ところが数年前から、世の中は逆方向の風が吹き始めた。特に昨年の世界同時不況以後、社員同士や上司とのウェットな関係はドライなものになり、上司は部下をどう指導するか迷い、入社3年内の社員の退社増加、成果主義が機能せず人事制度を見直した会社が報じられている。その端的な例として職場の上司が仲人の結婚式は殆どなくなったという。
世の中後戻りしているのだろうか。後戻りした世界がどういうものか私の経験を紹介する。
「会社ぐるみ」全開の時代
昭和40年代半ばに会社勤めを始めた頃は、水俣病や四日市などの工業地帯の大気汚染などが、経営者と従業員が一体となった会社ぐるみの社会的犯罪として糾弾を受けていた時代だった。この「会社ぐるみ」という言葉は、会社の利益を地域のそれに優先させ、市民の義務を果たさない会社員の姿を今でも連想させる。

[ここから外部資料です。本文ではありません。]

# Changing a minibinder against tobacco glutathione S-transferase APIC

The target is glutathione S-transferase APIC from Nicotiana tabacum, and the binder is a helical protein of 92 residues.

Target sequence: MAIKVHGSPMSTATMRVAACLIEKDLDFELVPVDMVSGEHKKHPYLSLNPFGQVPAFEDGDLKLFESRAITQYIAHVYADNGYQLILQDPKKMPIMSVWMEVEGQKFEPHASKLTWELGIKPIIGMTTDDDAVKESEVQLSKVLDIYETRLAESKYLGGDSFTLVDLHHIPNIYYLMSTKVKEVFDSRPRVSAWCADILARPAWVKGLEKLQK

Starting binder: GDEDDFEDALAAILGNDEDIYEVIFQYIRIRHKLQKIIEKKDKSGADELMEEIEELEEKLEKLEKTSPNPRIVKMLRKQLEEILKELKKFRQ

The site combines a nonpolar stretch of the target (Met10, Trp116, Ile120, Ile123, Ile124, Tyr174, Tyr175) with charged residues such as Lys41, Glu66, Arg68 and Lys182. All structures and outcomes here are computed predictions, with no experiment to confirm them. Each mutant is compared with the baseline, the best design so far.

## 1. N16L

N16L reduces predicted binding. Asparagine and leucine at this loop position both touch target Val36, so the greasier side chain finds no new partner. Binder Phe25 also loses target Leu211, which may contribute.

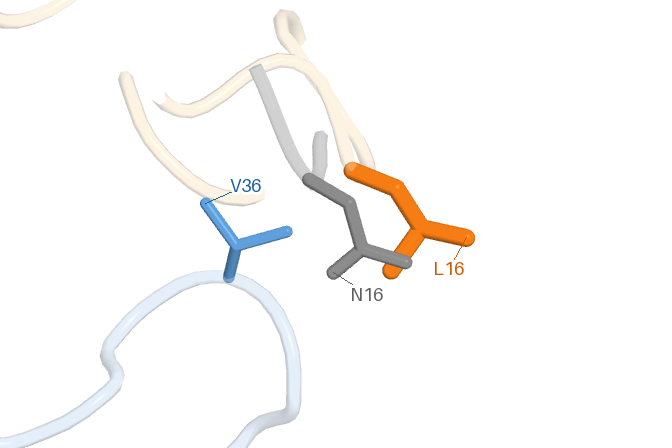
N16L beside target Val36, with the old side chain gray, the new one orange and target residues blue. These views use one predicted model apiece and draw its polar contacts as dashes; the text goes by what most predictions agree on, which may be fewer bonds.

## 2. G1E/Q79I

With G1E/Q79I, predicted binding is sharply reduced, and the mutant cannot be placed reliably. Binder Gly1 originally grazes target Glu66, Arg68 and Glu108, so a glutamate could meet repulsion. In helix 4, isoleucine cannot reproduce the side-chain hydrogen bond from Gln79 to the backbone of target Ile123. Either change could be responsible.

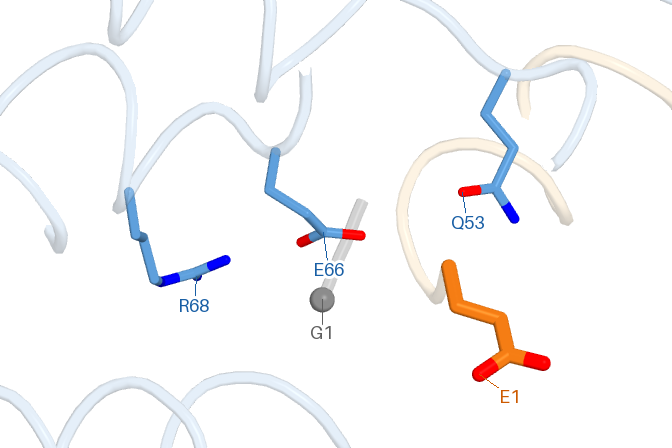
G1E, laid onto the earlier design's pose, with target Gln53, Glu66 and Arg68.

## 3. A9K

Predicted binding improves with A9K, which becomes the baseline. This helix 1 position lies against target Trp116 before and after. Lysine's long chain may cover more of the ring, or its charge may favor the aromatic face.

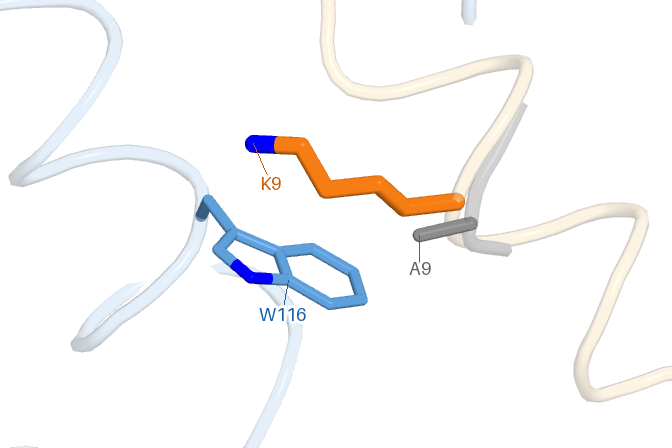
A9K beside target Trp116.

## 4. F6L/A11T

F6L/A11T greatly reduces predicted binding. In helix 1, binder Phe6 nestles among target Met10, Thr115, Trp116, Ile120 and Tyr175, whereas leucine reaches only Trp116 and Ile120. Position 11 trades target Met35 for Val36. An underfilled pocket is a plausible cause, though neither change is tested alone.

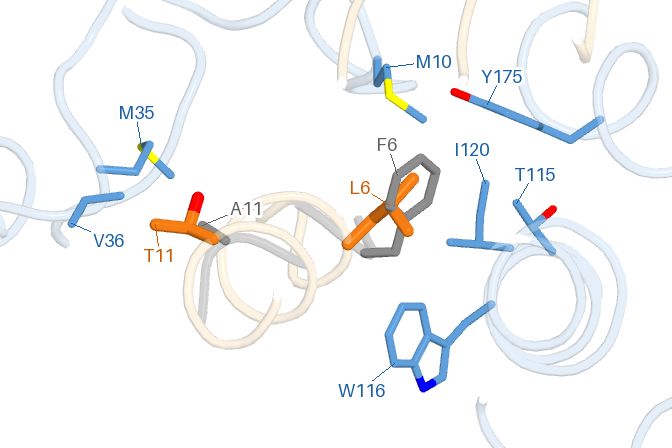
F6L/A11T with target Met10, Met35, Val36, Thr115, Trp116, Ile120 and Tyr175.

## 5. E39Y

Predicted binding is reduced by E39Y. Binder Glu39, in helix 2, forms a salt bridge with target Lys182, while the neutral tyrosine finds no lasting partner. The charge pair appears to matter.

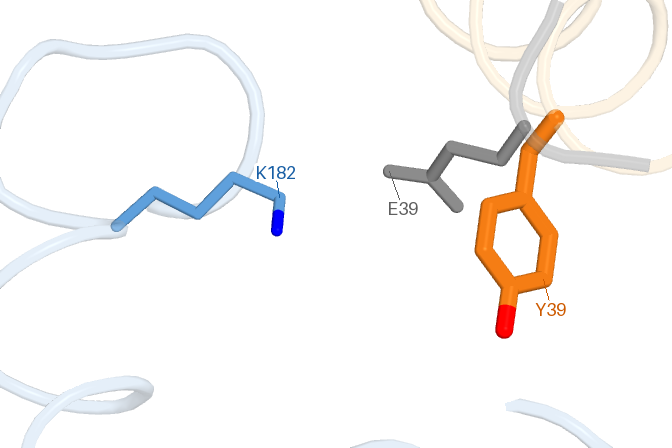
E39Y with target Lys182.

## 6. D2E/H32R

もう一つ連想するのが「ぐるみ選挙」だ。ある企業は取引先を含めた従業員を動員して選挙運動し、議員を議会に送り込んで会社の利益を代弁させていた。この選挙スタイルを会社ぐるみの選挙といわれ、保守基盤を支える農村に対して会社勤めのサラリーマンと経営が連携して政治的意思表示するビーイクルとなっていた。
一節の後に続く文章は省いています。